• _REQUIRED ACTION_:
Every line containing "binding" should be copied out. Go through the entries and find them.

• _GIVEN ENTRIES_:
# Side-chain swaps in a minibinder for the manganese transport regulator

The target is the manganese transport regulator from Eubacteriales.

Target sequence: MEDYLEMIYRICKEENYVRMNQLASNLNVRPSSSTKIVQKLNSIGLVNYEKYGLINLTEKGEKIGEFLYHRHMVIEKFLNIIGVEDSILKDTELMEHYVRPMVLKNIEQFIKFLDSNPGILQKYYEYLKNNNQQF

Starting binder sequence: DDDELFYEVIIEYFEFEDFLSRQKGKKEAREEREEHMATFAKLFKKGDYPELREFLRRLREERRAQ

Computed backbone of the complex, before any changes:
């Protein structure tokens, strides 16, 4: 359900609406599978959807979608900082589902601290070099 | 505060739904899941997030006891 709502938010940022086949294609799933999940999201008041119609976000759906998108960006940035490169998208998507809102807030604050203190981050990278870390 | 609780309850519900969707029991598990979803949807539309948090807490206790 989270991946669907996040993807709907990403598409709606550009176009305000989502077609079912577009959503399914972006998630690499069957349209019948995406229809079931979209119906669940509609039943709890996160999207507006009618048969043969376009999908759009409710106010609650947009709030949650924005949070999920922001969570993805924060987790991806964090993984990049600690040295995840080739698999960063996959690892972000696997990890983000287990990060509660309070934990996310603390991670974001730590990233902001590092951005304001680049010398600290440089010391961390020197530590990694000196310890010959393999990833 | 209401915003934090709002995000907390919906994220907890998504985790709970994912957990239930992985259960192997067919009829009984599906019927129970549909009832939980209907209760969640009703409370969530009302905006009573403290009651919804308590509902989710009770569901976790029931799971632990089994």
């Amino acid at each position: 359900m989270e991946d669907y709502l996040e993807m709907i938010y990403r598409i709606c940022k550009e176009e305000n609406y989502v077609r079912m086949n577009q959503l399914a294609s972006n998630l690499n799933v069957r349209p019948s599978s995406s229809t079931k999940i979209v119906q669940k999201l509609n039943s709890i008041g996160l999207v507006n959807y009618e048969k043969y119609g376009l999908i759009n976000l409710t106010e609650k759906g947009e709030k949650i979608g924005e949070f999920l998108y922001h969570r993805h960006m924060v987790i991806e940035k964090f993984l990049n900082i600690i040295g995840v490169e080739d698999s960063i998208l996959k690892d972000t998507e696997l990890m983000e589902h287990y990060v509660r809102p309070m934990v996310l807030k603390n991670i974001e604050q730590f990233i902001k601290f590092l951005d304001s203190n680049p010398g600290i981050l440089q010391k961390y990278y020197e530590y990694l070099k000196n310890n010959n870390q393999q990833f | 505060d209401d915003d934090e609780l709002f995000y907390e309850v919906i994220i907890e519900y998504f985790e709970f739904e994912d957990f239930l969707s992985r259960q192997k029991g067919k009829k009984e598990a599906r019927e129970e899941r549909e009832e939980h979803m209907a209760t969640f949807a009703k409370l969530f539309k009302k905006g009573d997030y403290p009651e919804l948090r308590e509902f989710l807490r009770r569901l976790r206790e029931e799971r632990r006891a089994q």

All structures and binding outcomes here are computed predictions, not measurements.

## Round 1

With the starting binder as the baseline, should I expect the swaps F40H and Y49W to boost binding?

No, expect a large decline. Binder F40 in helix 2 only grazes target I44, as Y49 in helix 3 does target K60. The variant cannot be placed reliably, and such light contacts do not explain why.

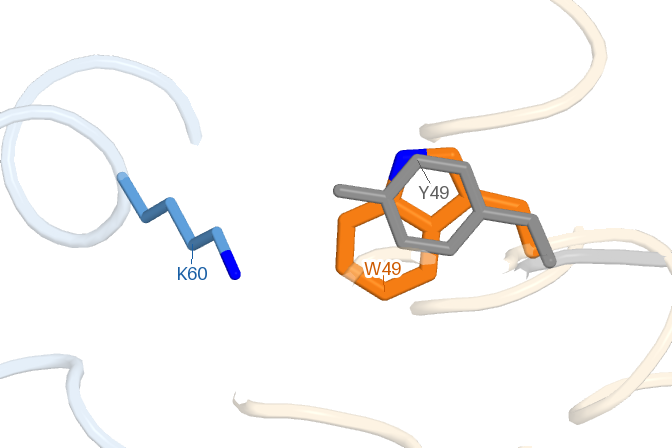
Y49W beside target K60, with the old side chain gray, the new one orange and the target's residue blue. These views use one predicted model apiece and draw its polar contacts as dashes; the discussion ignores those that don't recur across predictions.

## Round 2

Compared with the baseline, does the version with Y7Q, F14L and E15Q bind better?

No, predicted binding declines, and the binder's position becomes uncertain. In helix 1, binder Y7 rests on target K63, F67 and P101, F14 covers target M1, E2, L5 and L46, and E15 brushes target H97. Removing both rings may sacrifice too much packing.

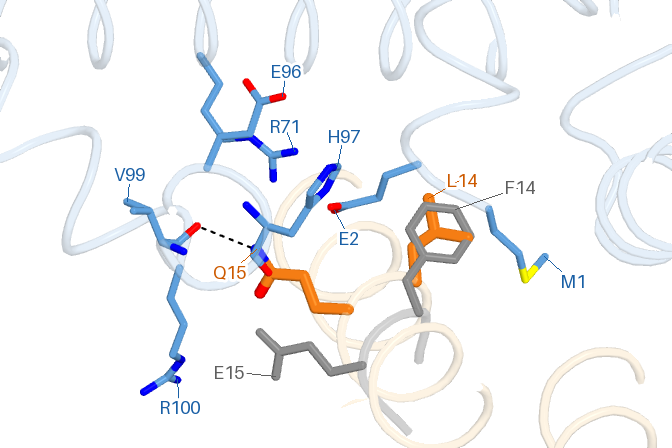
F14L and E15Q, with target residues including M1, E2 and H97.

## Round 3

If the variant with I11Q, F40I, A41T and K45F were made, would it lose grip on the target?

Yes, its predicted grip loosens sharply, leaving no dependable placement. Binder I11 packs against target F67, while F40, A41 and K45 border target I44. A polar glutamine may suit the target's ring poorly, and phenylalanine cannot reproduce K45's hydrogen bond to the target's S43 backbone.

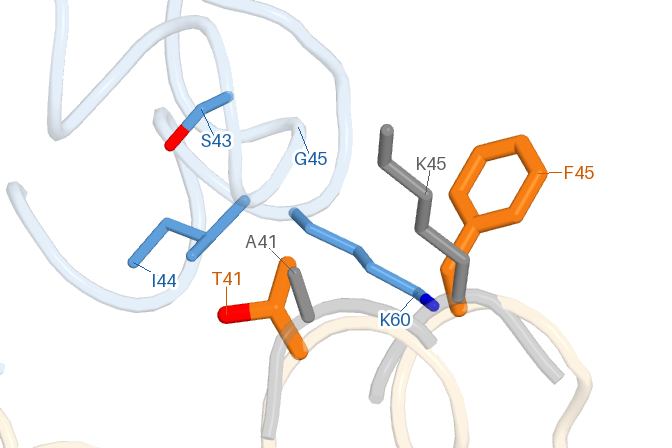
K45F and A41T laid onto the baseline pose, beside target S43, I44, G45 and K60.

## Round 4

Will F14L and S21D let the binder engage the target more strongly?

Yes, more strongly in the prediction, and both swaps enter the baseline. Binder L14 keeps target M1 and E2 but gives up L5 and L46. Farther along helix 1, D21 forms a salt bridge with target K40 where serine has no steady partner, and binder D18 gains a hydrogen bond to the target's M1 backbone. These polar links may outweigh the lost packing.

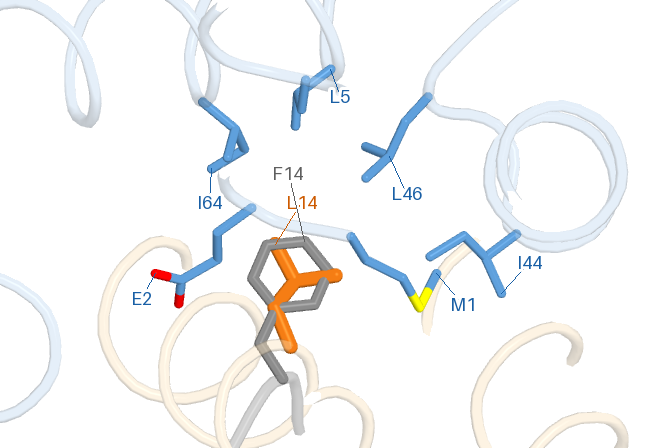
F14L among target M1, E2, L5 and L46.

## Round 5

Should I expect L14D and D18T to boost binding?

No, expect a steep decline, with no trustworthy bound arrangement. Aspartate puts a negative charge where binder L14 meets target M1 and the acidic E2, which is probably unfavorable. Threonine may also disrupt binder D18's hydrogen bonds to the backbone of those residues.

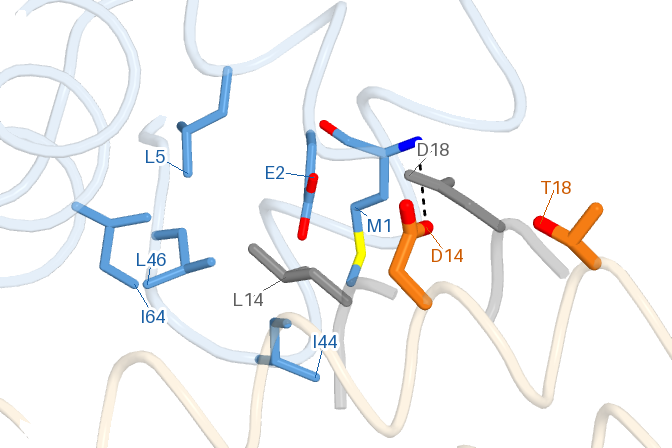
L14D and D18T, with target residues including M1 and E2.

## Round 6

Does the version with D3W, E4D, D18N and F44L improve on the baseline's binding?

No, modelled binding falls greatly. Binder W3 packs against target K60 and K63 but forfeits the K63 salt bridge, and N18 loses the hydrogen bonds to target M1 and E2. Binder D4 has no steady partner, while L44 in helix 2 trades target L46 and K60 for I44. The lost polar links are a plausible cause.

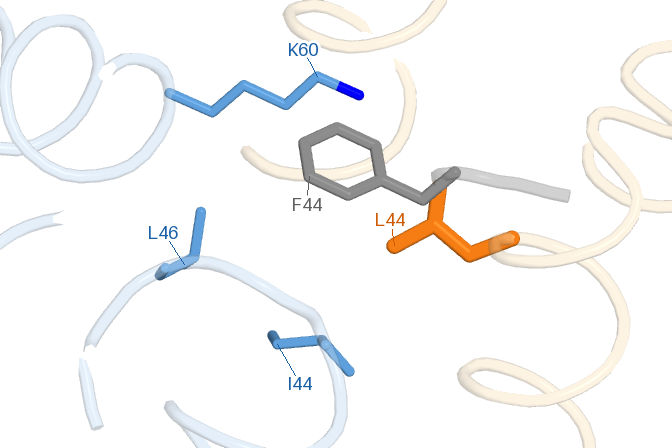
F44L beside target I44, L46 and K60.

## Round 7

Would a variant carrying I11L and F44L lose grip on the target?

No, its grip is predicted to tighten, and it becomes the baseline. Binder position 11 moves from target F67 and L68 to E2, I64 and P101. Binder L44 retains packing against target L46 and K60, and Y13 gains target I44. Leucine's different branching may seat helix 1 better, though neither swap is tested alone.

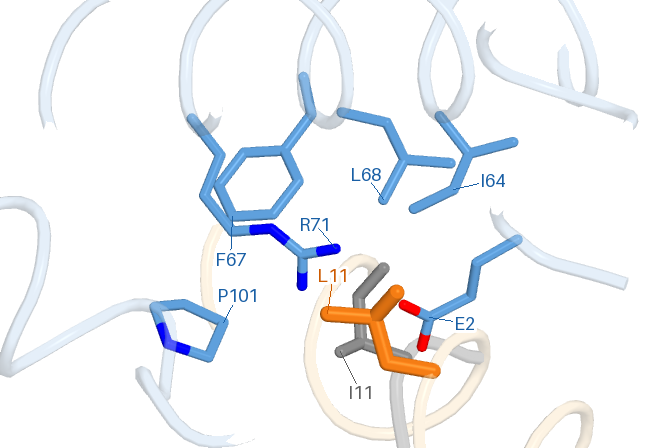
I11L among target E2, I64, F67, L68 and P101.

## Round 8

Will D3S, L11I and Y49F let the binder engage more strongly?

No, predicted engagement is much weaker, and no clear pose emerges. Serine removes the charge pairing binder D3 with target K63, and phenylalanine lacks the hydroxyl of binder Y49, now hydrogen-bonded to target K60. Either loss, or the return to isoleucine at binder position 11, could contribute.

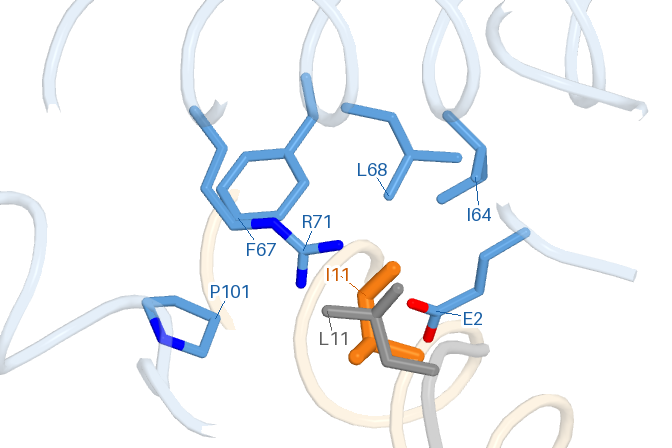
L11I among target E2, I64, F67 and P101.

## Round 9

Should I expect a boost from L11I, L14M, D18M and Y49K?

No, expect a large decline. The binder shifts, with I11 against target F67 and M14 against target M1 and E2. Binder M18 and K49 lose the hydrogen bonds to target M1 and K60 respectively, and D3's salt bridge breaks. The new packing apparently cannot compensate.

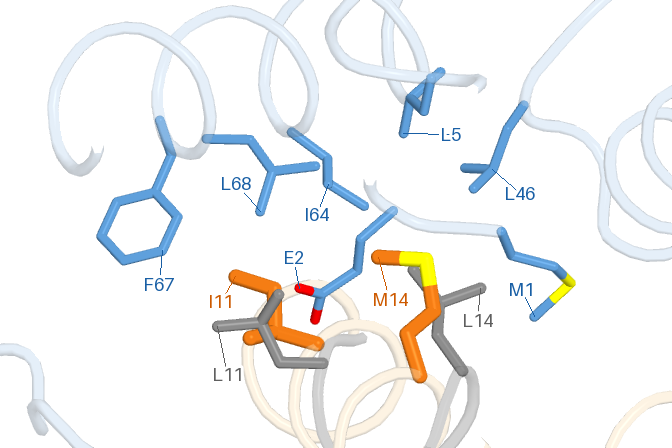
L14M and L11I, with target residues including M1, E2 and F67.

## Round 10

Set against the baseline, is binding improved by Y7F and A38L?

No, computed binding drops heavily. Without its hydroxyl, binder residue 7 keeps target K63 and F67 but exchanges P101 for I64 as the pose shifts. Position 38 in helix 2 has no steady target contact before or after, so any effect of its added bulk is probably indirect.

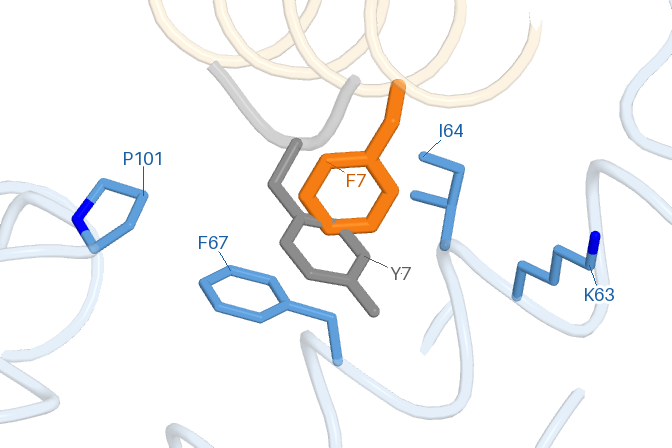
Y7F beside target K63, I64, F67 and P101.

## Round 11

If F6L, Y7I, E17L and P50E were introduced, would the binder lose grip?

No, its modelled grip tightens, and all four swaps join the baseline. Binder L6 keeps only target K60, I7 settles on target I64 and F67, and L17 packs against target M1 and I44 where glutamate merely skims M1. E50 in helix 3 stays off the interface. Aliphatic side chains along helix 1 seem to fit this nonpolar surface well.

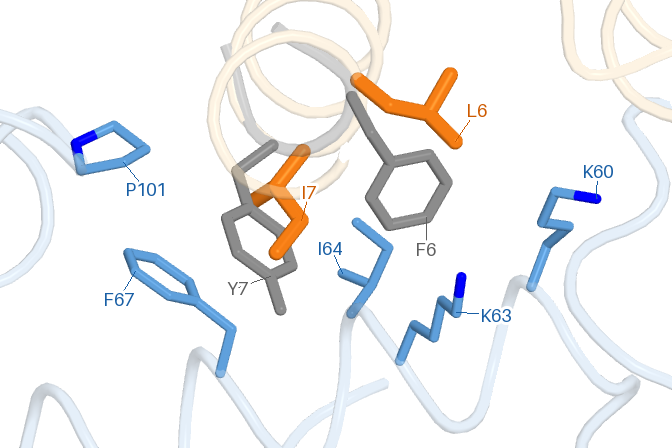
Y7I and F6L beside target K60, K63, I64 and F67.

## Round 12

• _YOUR RESPONSE_:
All structures and binding outcomes here are computed predictions, not measurements.
With the starting binder as the baseline, should I expect the swaps F40H and Y49W to boost binding?
No, predicted binding declines, and the binder's position becomes uncertain. In helix 1, binder Y7 rests on target K63, F67 and P101, F14 covers target M1, E2, L5 and L46, and E15 brushes target H97. Removing both rings may sacrifice too much packing.
Should I expect L14D and D18T to boost binding?
Does the version with D3W, E4D, D18N and F44L improve on the baseline's binding?
No, modelled binding falls greatly. Binder W3 packs against target K60 and K63 but forfeits the K63 salt bridge, and N18 loses the hydrogen bonds to target M1 and E2. Binder D4 has no steady partner, while L44 in helix 2 trades target L46 and K60 for I44. The lost polar links are a plausible cause.
Set against the baseline, is binding improved by Y7F and A38L?
No, computed binding drops heavily. Without its hydroxyl, binder residue 7 keeps target K63 and F67 but exchanges P101 for I64 as the pose shifts. Position 38 in helix 2 has no steady target contact before or after, so any effect of its added bulk is probably indirect.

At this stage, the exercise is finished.